The irony is almost too perfect: China-linked actors used American AI to argue against American AI infrastructure.
The Summary
- OpenAI banned ChatGPT accounts linked to China after detecting them running an influence operation to generate opposition to US data centers
- The campaign aimed to exploit existing concerns about energy prices and local impact to hinder US competitiveness in AI infrastructure
- The operation gained little authentic engagement on X and Facebook, staying small-scale and short-lived
- This is the first time OpenAI has caught Chinese influence operations specifically targeting US data center debates using their own models
The Signal
OpenAI's Intelligence and Investigations team identified what they're calling the "'Data Center Bandwagon' Campaign", a suspected Chinese operation that used ChatGPT to generate content aimed at fueling local opposition to data center construction across the US. The operation created fake accounts posing as Americans and jumped into pre-existing local debates about data centers. Ben Nimmo, the principal investigator on the case, noted the particular irony: "Under the circumstances, it's particularly ironic that they use American AI to do it."
This marks a tactical shift in how nation-state actors approach AI infrastructure competition. Rather than directly attacking AI labs or stealing models, the play here was to slow down the physical infrastructure buildout that makes frontier AI possible. Data centers are the chokepoint. You can have the best models in the world, but without compute capacity at scale, you're stuck.
"This looks like a classic example of a foreign influence operation, jumping onto the bandwagon of a genuine pre-existing domestic debate, and trying to manipulate it by using fake accounts, posing as Americans."

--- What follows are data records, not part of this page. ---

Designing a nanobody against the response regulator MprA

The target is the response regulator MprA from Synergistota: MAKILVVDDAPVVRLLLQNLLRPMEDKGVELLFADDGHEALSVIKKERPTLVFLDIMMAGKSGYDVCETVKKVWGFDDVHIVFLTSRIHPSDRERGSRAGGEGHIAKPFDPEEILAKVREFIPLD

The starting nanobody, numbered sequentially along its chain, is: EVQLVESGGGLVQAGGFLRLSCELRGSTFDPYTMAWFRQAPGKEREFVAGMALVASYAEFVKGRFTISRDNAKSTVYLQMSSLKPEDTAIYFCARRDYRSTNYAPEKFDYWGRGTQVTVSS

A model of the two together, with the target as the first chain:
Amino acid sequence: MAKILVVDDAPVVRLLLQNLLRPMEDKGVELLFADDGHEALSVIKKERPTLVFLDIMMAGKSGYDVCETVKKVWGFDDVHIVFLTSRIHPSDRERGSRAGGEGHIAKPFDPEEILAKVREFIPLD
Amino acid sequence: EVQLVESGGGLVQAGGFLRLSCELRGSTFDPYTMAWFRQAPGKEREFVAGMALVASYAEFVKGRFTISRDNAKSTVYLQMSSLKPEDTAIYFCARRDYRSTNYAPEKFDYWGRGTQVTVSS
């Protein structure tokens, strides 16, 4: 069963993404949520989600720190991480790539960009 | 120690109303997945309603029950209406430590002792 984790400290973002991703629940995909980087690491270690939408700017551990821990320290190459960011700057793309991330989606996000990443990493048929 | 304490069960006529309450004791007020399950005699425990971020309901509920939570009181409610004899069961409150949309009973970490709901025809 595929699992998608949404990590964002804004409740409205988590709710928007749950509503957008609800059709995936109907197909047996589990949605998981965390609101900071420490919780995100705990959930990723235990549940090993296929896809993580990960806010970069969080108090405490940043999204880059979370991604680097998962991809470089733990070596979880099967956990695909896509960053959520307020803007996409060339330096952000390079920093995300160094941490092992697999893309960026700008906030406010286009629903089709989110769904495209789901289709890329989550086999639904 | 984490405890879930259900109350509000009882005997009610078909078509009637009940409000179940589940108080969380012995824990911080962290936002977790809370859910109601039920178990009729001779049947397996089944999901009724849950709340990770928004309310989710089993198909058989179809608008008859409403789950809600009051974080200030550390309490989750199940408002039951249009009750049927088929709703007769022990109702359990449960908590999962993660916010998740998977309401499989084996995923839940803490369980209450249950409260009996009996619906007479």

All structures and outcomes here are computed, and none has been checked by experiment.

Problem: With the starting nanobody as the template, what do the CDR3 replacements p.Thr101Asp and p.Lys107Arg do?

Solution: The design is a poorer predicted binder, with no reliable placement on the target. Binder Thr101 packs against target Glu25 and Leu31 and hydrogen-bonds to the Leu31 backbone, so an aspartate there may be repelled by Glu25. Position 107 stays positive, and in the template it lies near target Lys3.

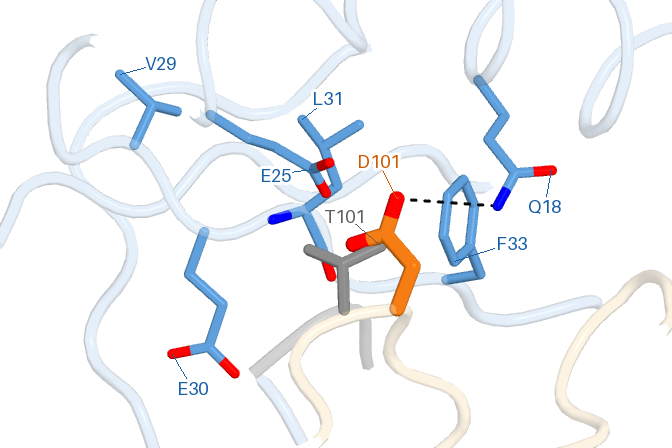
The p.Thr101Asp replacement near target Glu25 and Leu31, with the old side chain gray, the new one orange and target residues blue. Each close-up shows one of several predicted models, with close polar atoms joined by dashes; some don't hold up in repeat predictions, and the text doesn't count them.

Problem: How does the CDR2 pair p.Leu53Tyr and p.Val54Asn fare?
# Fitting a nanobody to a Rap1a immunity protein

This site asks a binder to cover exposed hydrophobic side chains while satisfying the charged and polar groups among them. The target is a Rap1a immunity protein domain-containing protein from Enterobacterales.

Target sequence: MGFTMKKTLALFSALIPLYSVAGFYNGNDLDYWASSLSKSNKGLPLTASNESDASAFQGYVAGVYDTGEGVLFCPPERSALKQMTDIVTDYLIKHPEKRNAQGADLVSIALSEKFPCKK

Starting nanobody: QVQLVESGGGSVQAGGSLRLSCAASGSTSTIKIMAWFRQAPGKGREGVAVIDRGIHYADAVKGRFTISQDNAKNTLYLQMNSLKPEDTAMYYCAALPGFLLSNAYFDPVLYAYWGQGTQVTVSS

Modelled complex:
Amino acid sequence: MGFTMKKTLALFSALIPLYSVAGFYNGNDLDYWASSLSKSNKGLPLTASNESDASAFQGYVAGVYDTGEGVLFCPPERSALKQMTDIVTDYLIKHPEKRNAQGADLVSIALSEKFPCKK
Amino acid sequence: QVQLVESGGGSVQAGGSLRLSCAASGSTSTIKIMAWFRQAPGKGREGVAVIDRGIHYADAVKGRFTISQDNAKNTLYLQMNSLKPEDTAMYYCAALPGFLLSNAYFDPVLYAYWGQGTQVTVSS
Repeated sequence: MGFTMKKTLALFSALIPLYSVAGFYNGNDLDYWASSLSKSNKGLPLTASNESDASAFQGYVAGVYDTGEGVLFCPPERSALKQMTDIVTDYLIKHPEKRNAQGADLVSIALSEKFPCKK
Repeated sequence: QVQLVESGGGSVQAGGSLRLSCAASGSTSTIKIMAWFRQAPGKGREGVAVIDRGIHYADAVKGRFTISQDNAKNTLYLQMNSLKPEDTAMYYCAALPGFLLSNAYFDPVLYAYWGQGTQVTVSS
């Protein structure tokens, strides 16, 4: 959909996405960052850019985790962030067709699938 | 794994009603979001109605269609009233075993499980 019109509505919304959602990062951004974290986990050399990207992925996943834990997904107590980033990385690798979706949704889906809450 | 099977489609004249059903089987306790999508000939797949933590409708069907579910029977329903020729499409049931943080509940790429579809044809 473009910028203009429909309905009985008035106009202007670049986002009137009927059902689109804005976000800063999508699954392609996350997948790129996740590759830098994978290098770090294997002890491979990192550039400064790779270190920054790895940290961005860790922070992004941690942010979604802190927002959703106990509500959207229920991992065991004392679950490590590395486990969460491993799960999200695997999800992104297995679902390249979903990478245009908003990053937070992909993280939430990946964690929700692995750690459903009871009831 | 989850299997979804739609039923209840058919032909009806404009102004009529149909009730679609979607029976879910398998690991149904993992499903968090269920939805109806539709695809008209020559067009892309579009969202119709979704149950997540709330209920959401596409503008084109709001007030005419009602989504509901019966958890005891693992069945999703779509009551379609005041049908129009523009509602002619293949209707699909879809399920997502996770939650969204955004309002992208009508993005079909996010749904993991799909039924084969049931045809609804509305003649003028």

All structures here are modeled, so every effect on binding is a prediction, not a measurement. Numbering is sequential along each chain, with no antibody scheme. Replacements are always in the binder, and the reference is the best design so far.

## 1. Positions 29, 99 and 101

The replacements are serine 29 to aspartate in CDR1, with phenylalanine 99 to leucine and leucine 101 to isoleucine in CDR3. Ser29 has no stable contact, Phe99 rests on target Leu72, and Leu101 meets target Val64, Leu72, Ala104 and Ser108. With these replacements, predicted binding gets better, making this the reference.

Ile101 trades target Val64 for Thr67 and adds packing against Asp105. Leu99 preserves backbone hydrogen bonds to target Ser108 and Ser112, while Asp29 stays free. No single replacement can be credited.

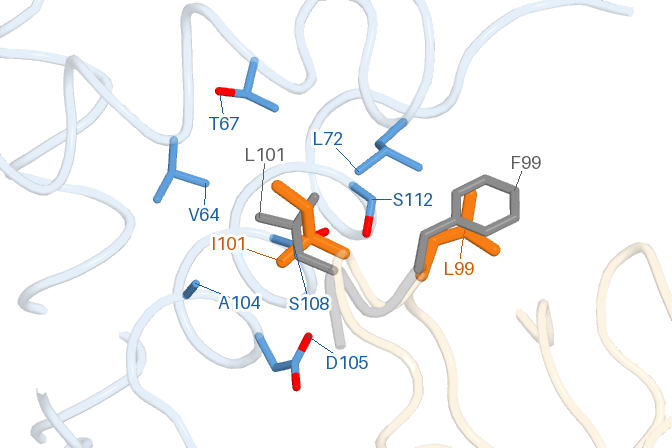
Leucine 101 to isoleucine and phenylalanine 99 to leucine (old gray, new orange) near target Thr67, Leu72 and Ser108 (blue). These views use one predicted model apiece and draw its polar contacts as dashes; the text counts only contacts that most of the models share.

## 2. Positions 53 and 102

The operation strategy was smart, even if the execution was clumsy:
- Target real community concerns about energy prices and local environmental impact
- Amplify existing skepticism about big tech's resource consumption
- Frame opposition as grassroots American pushback rather than foreign interference
Bloomberg reports that OpenAI sees this as an attempt to hinder US competitiveness in AI, echoing broader industry concerns about infrastructure as the new battleground. The good news is the operation flopped. Most posts gained little to no authentic engagement, suggesting the personas weren't sophisticated enough or the targeting was off.
What's more significant is the detection method. OpenAI caught this because the operators relied on ChatGPT to generate their content. That means OpenAI could see usage patterns, content similarities, and account clustering that revealed the operation. This is the first public case of China-linked actors using OpenAI's models to target US data center debates specifically, though OpenAI has identified other Chinese influence operations before.
The Implication
Expect more of this. Data center opposition is a real political issue in communities across the US, which makes it perfect cover for influence operations. The next attempts will be harder to detect because operators will learn not to use the same AI tools for content generation that their targets control. Watch for similar campaigns using open-source models or other providers where detection is harder.
For AI companies and policymakers, this is a preview of infrastructure competition in the agent era. The race isn't just about who builds the best models. It's about who can build the compute capacity to run them at scale, and whether local opposition, whether organic or manufactured, can slow down one side more than the other.